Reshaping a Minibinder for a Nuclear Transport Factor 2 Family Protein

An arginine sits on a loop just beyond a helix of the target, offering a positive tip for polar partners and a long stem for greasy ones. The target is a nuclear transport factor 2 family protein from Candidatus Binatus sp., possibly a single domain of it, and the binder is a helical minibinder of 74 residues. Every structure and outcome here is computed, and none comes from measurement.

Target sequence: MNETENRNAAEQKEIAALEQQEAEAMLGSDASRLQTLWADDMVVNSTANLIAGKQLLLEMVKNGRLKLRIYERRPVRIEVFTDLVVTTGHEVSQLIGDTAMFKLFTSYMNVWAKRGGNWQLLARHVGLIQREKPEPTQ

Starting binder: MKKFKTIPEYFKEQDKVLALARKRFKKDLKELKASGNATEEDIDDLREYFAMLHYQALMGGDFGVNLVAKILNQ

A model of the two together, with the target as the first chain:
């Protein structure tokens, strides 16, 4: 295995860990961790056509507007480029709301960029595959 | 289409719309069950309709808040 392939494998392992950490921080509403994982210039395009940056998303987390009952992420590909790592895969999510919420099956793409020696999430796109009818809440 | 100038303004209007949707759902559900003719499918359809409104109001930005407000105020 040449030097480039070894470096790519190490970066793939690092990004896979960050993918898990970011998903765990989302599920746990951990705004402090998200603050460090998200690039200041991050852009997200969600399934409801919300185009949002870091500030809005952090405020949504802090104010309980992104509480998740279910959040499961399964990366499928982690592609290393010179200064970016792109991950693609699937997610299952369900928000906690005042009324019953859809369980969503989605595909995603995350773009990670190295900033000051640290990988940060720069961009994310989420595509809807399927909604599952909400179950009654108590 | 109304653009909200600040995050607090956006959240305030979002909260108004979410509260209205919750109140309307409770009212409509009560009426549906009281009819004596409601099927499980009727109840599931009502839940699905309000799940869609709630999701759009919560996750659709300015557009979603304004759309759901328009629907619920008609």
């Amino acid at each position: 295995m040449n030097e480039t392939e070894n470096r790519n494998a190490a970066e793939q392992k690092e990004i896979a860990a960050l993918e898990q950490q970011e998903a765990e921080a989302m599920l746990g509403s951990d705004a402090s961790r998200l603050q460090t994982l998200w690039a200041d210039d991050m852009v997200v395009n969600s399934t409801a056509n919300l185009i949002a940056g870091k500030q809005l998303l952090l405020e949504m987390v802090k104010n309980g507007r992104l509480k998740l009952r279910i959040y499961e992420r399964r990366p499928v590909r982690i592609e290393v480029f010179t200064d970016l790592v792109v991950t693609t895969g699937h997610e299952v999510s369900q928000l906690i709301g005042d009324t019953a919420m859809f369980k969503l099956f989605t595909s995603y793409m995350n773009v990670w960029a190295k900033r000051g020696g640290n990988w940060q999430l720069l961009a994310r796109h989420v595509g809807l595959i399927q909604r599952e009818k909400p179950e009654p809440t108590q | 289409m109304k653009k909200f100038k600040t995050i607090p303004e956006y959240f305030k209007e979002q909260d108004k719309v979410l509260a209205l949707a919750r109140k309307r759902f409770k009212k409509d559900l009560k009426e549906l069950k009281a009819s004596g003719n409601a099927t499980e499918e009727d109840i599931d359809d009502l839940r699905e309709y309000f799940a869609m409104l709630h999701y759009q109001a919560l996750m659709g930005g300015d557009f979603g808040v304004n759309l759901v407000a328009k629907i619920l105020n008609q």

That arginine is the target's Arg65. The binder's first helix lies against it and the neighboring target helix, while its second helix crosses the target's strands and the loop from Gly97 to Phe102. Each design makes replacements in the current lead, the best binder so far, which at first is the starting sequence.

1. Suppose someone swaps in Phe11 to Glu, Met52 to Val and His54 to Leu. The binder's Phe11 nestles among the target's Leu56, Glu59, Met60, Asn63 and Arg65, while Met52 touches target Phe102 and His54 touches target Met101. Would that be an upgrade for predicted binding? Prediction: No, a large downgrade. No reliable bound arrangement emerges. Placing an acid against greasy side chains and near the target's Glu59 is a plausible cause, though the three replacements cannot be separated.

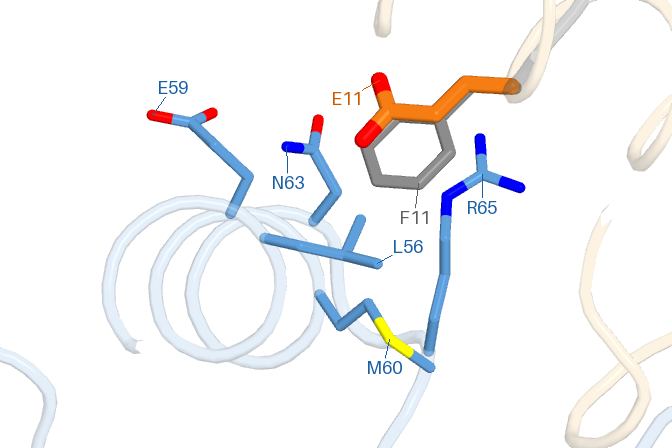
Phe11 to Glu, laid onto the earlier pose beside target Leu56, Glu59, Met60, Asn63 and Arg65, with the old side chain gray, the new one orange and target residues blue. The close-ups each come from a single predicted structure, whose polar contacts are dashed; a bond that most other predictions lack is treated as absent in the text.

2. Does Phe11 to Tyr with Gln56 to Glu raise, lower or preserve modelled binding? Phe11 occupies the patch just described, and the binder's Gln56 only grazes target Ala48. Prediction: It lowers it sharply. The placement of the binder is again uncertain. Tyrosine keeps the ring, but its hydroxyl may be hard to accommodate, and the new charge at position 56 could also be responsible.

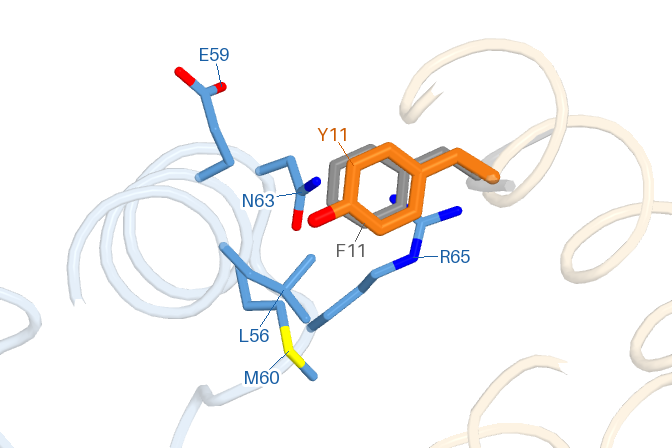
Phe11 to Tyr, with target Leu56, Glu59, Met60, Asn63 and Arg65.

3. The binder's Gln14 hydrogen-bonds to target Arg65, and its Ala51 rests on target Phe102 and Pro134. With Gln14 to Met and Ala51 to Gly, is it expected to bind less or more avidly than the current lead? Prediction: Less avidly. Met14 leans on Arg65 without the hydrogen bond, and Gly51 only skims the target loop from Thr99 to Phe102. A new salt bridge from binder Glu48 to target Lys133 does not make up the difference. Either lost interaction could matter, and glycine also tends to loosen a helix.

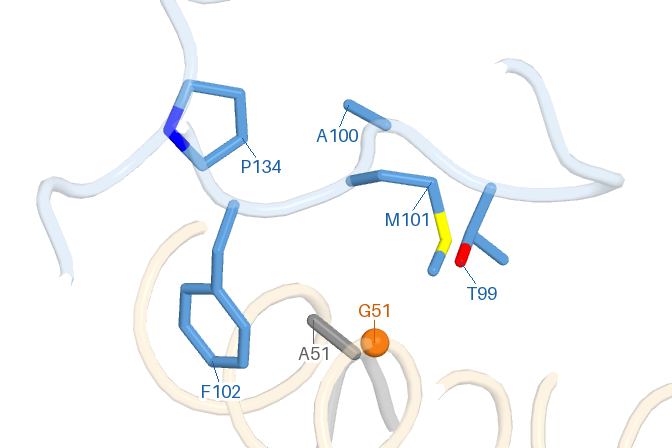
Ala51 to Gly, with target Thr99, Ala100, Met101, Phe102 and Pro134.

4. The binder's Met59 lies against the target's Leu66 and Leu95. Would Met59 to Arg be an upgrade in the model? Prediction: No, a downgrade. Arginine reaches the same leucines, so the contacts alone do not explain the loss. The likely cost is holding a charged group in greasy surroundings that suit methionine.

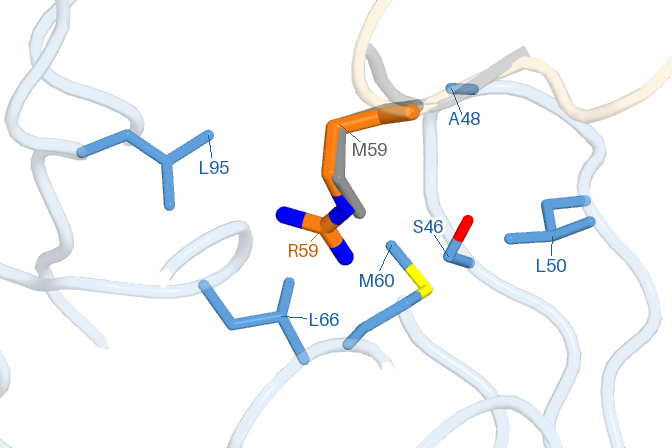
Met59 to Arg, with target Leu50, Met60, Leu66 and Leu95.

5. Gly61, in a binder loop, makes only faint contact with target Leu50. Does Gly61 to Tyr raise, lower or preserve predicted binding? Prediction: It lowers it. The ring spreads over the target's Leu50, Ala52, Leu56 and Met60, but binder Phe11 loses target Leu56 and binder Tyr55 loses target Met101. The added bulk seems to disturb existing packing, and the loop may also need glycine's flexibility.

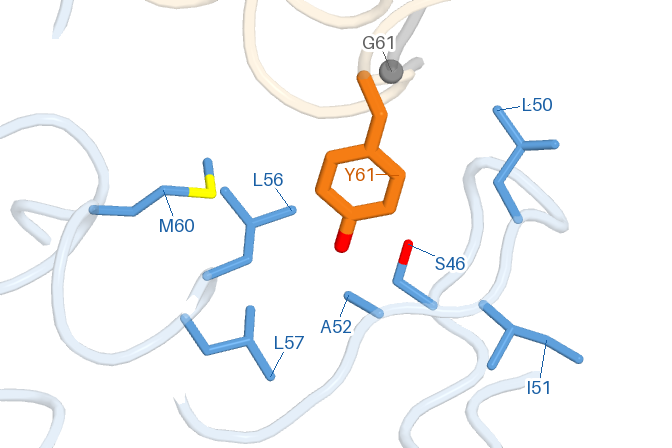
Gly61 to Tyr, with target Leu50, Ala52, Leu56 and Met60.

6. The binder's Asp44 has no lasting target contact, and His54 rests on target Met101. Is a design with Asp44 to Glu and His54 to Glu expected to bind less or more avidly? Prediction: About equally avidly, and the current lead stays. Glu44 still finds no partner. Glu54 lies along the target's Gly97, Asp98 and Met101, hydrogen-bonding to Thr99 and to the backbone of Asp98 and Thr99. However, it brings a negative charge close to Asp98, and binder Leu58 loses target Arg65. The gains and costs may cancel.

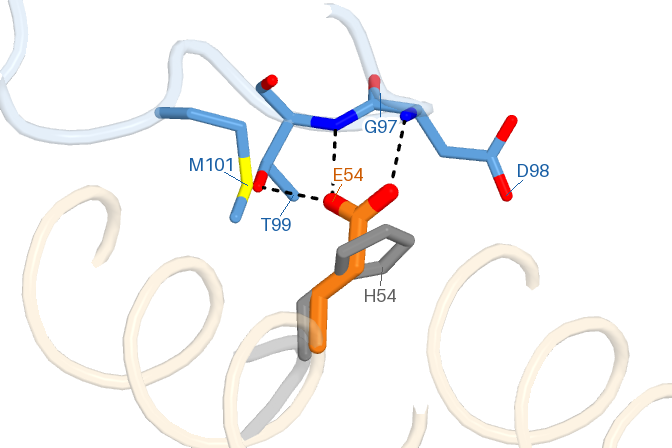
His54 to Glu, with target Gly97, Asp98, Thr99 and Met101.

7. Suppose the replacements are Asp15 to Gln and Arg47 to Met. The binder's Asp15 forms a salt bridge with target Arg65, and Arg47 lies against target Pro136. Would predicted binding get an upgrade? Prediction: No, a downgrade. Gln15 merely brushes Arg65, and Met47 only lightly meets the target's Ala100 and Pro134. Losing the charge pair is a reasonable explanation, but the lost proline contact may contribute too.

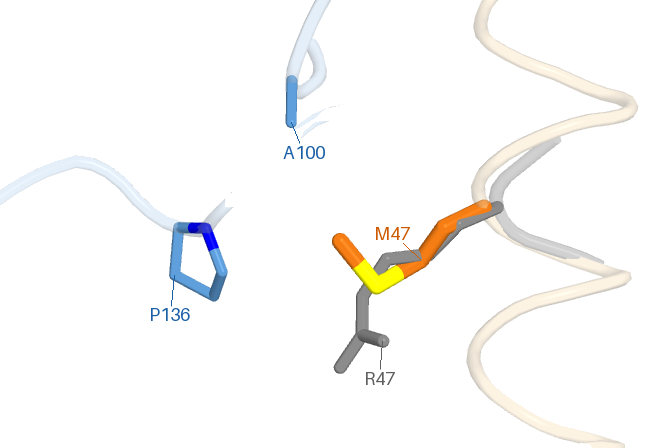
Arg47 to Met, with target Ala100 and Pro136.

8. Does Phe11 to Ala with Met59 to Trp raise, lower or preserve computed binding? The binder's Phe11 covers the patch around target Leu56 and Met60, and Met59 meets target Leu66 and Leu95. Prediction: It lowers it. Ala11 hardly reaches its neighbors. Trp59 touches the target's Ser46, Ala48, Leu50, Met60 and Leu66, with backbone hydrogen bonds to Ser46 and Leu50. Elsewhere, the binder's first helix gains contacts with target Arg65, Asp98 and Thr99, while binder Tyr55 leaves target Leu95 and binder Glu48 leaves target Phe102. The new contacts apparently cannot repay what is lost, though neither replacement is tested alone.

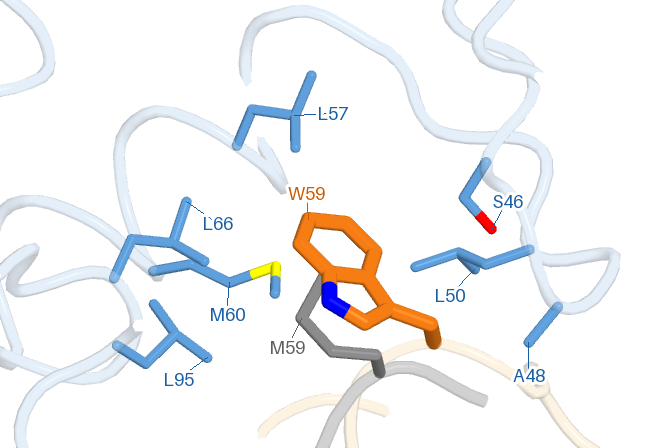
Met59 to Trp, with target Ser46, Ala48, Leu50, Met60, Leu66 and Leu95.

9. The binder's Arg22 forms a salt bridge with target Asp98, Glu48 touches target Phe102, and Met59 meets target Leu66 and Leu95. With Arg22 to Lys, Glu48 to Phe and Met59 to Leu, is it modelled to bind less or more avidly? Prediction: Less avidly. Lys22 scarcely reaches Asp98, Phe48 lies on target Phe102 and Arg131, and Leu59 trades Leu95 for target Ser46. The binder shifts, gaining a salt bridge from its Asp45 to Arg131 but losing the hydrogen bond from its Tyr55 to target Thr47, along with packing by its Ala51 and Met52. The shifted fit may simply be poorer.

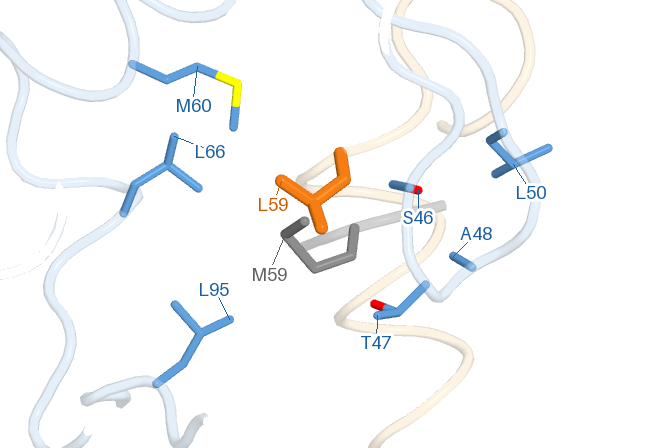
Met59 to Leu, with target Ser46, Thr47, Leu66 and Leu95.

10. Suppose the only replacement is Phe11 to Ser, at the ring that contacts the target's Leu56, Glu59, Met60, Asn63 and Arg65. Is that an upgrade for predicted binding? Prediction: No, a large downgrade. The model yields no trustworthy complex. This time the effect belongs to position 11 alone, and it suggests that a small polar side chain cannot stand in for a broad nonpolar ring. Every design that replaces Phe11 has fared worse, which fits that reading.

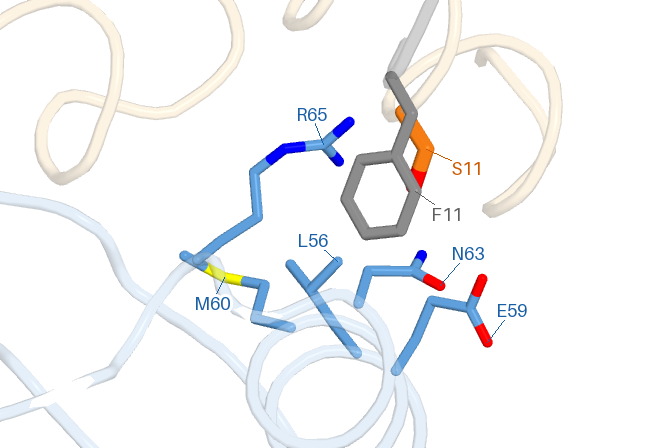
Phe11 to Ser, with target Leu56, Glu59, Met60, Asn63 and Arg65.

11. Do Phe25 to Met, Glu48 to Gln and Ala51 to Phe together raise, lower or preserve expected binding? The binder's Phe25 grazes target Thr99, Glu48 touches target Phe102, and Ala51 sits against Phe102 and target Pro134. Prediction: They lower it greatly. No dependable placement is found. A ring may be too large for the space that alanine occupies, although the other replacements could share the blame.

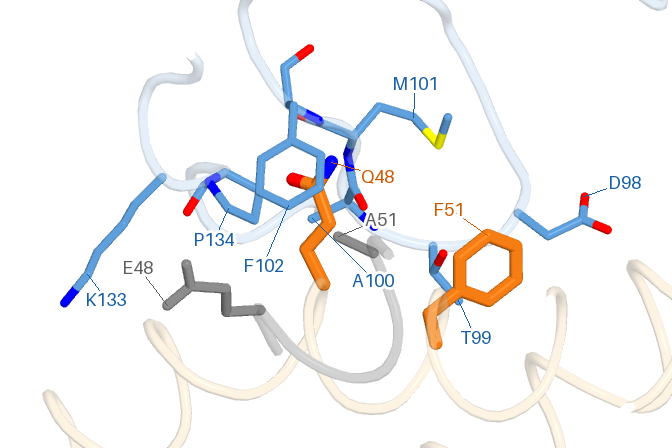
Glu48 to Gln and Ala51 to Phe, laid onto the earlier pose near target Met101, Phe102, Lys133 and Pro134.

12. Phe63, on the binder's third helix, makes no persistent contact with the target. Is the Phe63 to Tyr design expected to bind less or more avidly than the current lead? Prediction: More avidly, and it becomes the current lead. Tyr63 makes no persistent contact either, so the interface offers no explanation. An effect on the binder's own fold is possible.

Exercise
Which lines above include "laid"? Show each of them by copying it.

Answer for this exercise
Phe11 to Glu, laid onto the earlier pose beside target Leu56, Glu59, Met60, Asn63 and Arg65, with the old side chain gray, the new one orange and target residues blue. The close-ups each come from a single predicted structure, whose polar contacts are dashed; a bond that most other predictions lack is treated as absent in the text.
Glu48 to Gln and Ala51 to Phe, laid onto the earlier pose near target Met101, Phe102, Lys133 and Pro134.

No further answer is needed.